Hot Modesto days were broken into bearable halves by the arctic cool of a dark and cavernous theater. (Four screens, baby, all the time.) If I wasn’t working, I could bring friends to see a movie. If I was working, I was inside in the air-conditioning all day. Granted, I was wearing pantyhose (horrors!), some kind of black, synthetic stretch pants, a butter-colored, grease-stained (butter flavoring with partially hydrogenated soybean oil and TBHQ as a preservative, according to the label) rayon blouse, but I was inside and cool. I don’t remember seeing anything that could qualify as art, and I saw the same parts of the good movies dozens of times on my break, but it was still fun to sit in the cave-like darkness with my diet-coke-and-root- beer and my cardboard box of employee popcorn. I knew all of the songs that ended all of the movies, from "B-B-B-Bad to the Bone" that ended a Stephen King flick (either Cujo or Christine) to the Ewok song "Yo-wah, eecha yo-o-o-wah...." from whichever Star Wars that was. I think Three—right? "Everybody cut, everybody cut- Footloose!" It wasn't such a bad way to spend the summer.
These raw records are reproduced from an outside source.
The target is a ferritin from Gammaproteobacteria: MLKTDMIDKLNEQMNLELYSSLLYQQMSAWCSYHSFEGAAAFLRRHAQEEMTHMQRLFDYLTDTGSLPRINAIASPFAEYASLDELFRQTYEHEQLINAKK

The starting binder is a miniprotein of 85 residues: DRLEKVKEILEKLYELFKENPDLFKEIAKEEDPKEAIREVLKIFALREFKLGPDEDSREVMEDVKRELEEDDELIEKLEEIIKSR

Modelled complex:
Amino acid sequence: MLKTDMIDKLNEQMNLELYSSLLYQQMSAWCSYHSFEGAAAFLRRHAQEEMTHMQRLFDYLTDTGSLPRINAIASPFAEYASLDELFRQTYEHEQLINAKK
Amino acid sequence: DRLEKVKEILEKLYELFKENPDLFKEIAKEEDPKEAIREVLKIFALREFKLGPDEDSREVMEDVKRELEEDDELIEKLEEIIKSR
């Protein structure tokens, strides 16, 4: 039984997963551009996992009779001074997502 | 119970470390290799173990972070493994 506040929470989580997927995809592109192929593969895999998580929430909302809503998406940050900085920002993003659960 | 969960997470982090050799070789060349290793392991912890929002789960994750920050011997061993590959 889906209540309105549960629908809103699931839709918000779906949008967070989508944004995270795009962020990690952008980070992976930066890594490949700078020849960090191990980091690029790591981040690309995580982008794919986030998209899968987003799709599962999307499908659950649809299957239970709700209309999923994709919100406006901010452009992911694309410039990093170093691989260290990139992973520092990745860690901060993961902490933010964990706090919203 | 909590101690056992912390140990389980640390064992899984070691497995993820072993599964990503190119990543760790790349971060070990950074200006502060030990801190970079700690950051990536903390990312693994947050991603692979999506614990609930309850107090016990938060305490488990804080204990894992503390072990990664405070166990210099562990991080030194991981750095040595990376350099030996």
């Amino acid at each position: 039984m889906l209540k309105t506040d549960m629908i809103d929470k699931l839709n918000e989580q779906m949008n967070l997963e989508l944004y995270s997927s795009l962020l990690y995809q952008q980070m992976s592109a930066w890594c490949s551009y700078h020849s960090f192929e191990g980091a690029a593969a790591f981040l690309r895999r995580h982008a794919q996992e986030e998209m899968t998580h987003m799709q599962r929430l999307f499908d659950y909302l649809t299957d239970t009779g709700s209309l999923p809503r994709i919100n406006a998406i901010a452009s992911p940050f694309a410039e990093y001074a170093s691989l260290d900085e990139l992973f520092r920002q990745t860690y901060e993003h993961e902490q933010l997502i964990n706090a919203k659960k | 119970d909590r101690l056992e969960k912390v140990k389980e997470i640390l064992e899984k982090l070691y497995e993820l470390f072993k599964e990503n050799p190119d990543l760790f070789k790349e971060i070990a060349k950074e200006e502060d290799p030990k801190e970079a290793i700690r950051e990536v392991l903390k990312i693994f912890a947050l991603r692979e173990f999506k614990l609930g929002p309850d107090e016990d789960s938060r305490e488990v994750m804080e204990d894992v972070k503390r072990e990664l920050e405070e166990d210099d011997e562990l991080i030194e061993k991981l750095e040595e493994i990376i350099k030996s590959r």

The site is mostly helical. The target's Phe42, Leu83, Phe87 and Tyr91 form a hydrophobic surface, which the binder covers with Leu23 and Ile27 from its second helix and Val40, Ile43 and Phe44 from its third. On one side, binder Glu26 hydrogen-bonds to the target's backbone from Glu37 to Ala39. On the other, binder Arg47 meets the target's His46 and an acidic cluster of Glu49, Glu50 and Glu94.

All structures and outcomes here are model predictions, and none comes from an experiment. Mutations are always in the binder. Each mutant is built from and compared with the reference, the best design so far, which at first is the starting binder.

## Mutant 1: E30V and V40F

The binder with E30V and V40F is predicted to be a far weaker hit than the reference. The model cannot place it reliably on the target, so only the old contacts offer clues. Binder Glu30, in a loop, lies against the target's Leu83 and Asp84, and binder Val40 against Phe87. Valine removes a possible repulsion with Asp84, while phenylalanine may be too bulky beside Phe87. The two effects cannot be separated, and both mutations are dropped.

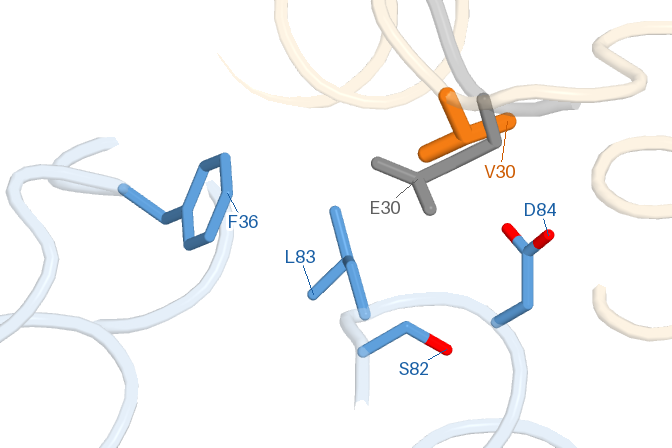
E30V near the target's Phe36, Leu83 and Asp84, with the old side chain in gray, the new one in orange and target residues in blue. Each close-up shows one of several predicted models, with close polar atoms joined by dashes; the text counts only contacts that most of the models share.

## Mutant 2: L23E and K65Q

I guess when I realized Modesto was bad for me was the year I came back from living in Santa Cruz. The few years between coming back and when I met Mike were some of the worst I can remember. Santa Cruz was total liberation for me--one of the things that I realized when I got out of my home town was how profound an effect the monotonous weather had on my level of happiness. Dense pea-soup fog for at least three months of the year, followed by the baking heat of over-100 summers made me a not very nice person. I don't like the heat. I mean, I like it in short bursts, but not for weeks at a time. Part of what I like about Napa Valley is that it's a small valley, closer to the marine influence, and our weather, hot or cold, always seems to break in about a week. I need that. When I finally got out of town again and came here, the weather just suited me better.
So. I was trying to wrap this up, but I feel like I want to move on to other things. Hope you got enough stuff to think about. I've got a recipe post that I want to put up now.
5 comments:
I can relate to you completely. I grew up in Modesto and went to high school with you. Back then, I was known as Kris Wyke. One of my best friends was Rob Dadasovich... it was so comfortably strange to see you mention Ginny in one of your posts. My world change when Robbie died. I remember my younger sister Kathy having a party at my apt. (Which I shared with Jennifer Anthony) with about 150 in honor of Rob. I think that was the turning point for me. I saw Modesto differently. I didn't want to be someone who celebrated death by helping 150 of my "closest" friends get drunk. Like you, I don't think I am better than Modesto, or my family that still resides there, but I have moved on to another chapter of my life.
Thank you for your eloquent posts, stories, and photographs. You are a very talented writer who has the ability to awaken many countless memories of my youth.
Thanks, Sleepless! Those are some awfully nice words. Glad to know you are out there.
I can relate! I am from Modesto (Davis 88) and so glad I no longer live there. I think the people who are there still get offended when we talk about Modesto negatively because they are trapped there, and it's a pretty brutal place to live. Yes, Roller King, Graceda, Vintage Faire, McHenry cruising...all of that shaped us...but it's a relief to move on from it. We're lucky to have escaped!